A symbol of the LGBTQ is the rainbow flag, also known as the pride flag. This became a symbol in 1978 when Harvey Milk, the first out gay man to hold public office in the United States, searched for a symbol.
He commissioned Gilbert Baker to design a positive symbol for the queer community. There were already signs for the queer community before, for example the pink triangle that Nazis used to mark gay or queer men in concentration camps.

The flag consists of six colors: red, orange, yellow, green, blue and purple and represents the diversity of sexual orientations and gender identities.

The rainbow flag is worn by many to show their own membership in the LGBTQ+ community, but also to show queer people that they are supported.

Marketing strategy: rainbow

As soon as June begins, many companies change their profile pictures to rainbow. Large brands such as Deutsche Bahn, Starbucks, McDonald's and REWE fly the rainbow flag. They often publish special articles on the topic of Pride this month or donate to LGBTQ+ organizations. That actually sounds good - but unfortunately there is often a corporation behind it that, in the best case, wants to capitalistically enrich itself from the LGBTQ+ community, and in the worst case, these companies support politicians who speak out against LGBTQ+ rights or discriminate against queer employees for the remaining 11 months . Last year, the American website https://www.dataforprogress.org/accountable-allies published a list of companies that use the months to gain customers, but otherwise donate to anti-queer politicians. These include Toyota, AT&T, Amazon, PayPal and Comcast.

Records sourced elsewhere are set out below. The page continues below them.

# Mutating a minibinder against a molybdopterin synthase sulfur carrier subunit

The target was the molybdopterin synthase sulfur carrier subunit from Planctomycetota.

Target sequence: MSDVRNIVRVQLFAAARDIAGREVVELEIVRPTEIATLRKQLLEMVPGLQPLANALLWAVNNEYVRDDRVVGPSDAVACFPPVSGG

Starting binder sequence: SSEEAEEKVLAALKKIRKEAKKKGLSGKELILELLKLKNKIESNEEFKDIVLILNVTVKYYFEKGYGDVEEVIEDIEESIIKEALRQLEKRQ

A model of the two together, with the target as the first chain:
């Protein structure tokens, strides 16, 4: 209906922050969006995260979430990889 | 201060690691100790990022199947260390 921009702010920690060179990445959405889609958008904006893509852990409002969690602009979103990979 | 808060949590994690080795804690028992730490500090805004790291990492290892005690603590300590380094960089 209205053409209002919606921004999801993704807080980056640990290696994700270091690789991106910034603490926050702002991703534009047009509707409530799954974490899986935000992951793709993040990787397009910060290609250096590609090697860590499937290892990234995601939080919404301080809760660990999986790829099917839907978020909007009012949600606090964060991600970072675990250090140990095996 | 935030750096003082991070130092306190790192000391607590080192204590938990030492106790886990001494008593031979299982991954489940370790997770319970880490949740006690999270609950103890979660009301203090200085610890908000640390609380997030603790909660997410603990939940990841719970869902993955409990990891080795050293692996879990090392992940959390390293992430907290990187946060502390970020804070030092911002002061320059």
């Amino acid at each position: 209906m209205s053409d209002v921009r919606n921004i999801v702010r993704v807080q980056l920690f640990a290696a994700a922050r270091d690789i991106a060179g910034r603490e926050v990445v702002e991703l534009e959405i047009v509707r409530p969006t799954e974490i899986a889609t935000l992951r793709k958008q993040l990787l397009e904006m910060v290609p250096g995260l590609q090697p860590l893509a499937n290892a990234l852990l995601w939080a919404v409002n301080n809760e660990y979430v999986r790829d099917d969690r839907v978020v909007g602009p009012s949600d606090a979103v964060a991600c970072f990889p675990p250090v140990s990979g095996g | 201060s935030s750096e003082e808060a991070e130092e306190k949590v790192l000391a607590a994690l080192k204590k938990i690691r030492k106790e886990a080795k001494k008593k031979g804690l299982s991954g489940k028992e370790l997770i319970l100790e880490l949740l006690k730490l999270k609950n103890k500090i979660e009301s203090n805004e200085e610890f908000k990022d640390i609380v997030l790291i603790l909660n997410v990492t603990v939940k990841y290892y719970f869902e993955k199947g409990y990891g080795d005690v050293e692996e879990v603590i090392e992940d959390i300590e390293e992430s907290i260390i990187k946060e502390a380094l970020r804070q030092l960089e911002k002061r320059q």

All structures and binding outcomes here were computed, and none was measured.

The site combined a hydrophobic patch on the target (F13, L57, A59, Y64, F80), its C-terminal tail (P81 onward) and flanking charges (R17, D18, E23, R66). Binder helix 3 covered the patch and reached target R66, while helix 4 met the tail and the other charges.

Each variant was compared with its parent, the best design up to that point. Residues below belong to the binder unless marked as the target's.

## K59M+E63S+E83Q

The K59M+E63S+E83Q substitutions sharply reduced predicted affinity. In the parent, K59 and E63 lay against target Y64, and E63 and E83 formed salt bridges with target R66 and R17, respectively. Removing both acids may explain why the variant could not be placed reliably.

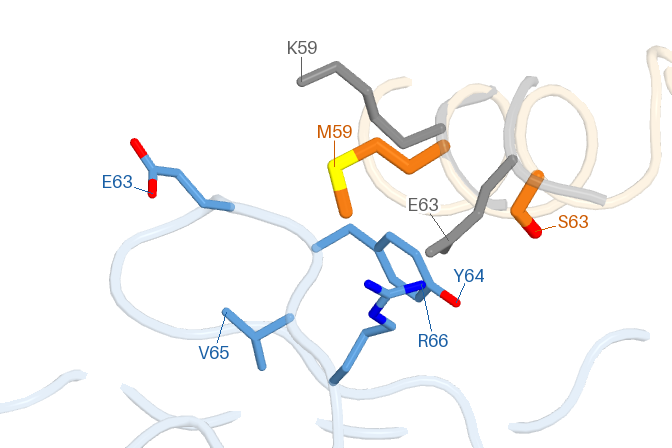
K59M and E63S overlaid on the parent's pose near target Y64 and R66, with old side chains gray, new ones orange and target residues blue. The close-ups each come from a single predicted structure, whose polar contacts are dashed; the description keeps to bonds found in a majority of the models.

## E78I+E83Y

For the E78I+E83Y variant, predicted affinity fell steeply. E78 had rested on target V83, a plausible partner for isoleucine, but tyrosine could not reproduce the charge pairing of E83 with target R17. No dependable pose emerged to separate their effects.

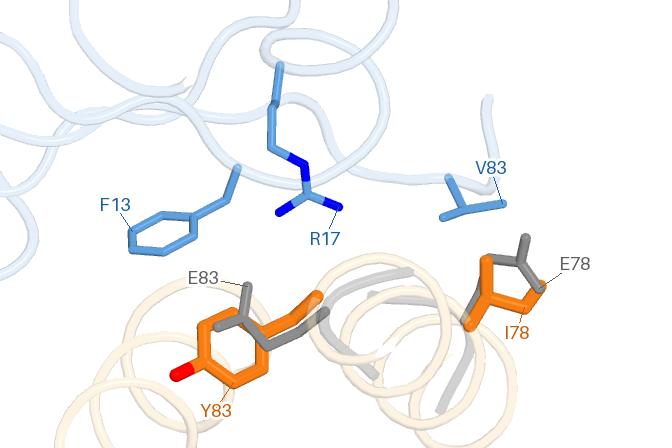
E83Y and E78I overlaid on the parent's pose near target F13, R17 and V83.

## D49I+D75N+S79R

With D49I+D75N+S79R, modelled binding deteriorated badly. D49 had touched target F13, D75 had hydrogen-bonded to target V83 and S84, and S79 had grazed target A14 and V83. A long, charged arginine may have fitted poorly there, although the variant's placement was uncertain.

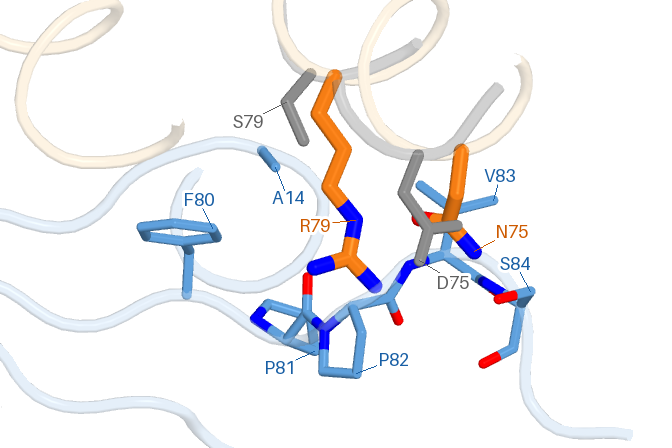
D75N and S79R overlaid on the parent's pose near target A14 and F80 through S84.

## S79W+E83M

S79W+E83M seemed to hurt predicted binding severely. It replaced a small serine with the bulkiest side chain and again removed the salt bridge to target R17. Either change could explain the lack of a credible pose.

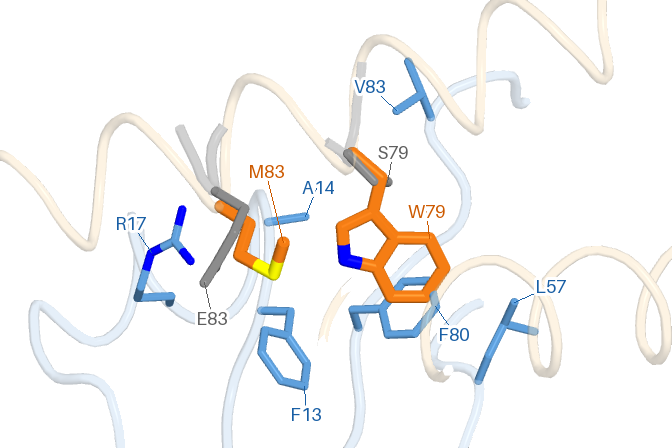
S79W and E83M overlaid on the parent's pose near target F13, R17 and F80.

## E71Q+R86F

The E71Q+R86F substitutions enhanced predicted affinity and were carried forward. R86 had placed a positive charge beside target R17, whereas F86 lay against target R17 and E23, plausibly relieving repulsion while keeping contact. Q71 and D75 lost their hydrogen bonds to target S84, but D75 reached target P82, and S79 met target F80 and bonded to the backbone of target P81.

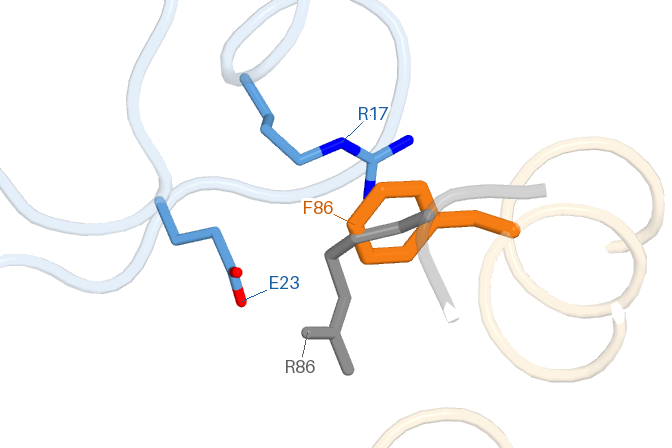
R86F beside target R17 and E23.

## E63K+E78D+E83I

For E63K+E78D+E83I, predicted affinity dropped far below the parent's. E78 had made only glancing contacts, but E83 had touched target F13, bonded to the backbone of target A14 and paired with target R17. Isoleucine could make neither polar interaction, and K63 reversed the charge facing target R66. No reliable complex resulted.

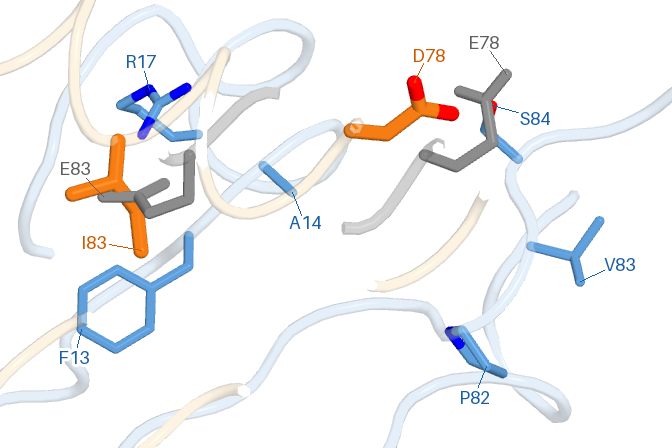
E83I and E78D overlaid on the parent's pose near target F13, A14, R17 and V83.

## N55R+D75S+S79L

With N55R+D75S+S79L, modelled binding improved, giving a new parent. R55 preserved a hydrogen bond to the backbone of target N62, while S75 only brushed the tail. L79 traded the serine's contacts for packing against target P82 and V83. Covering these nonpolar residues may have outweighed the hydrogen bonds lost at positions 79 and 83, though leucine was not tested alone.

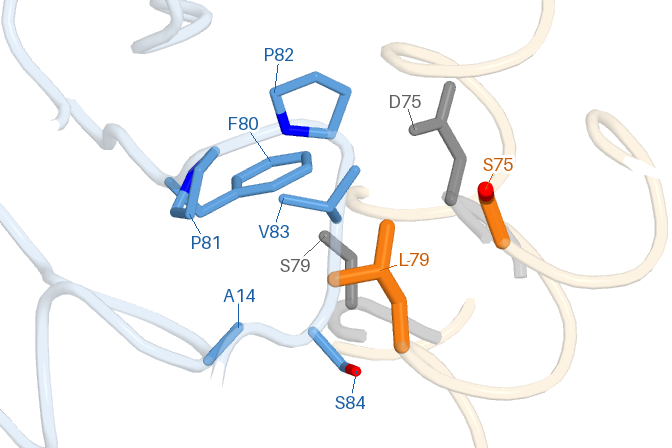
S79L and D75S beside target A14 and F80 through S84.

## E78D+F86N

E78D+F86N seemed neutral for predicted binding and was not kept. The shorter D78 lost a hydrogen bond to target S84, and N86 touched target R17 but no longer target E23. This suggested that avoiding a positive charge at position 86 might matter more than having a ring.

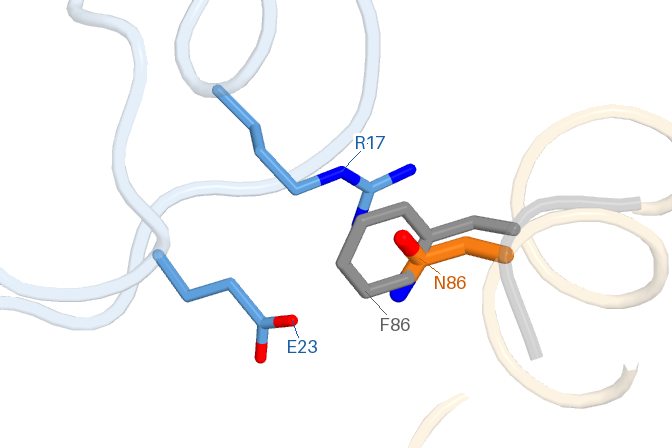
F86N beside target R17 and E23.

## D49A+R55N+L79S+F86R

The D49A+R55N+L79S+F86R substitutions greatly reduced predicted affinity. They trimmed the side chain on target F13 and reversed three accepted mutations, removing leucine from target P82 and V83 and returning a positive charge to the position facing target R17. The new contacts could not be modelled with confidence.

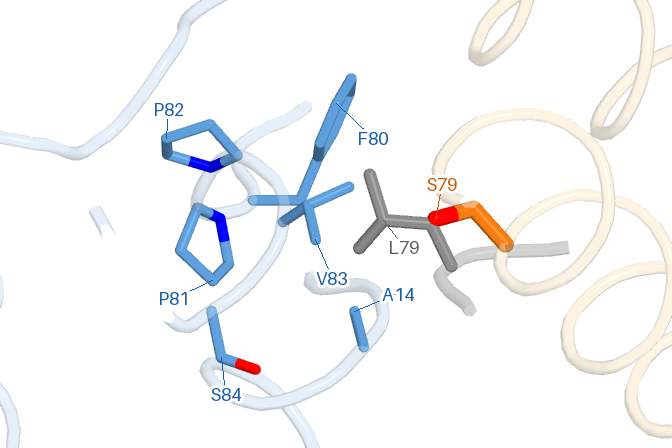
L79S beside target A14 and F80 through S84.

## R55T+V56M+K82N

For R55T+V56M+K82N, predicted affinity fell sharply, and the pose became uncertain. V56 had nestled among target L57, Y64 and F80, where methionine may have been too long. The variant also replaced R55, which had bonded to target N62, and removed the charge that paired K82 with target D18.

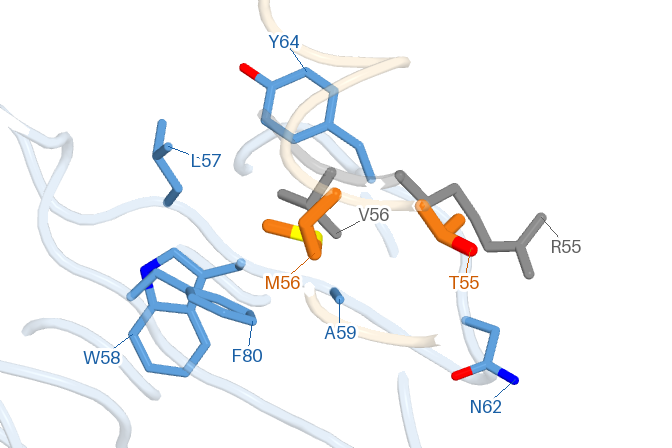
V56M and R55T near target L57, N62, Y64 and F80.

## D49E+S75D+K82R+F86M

These brands are rainbow washing. They use the rainbow flag to show support for and also attract the community. However, these brands neither stand for equality nor for the rights of queer people. It's a marketing strategy in which companies try to capitalize on positive perceptions of the LGBTQ+ movement without actually doing anything substantive for the community.

Is rainbow washing dangerous?

Through rainbow washing, companies can reach customers who then support something that goes against their own values. However, that is only the superficial problem. These companies try to make amends for the problems of the rest of the year in one month, but often no lasting measures are taken during this month, only to gain public attention. The LGBTQ+ symbol is used to distract from other negative practices or grievances. It can also be compared to greenwashing, where companies want to appear environmentally friendly without taking actual sustainable measures. Rainbow washing undermines the authenticity and credibility of companies as it is often viewed as an opportunistic attempt to exploit the LGBTQ+ community for financial gain.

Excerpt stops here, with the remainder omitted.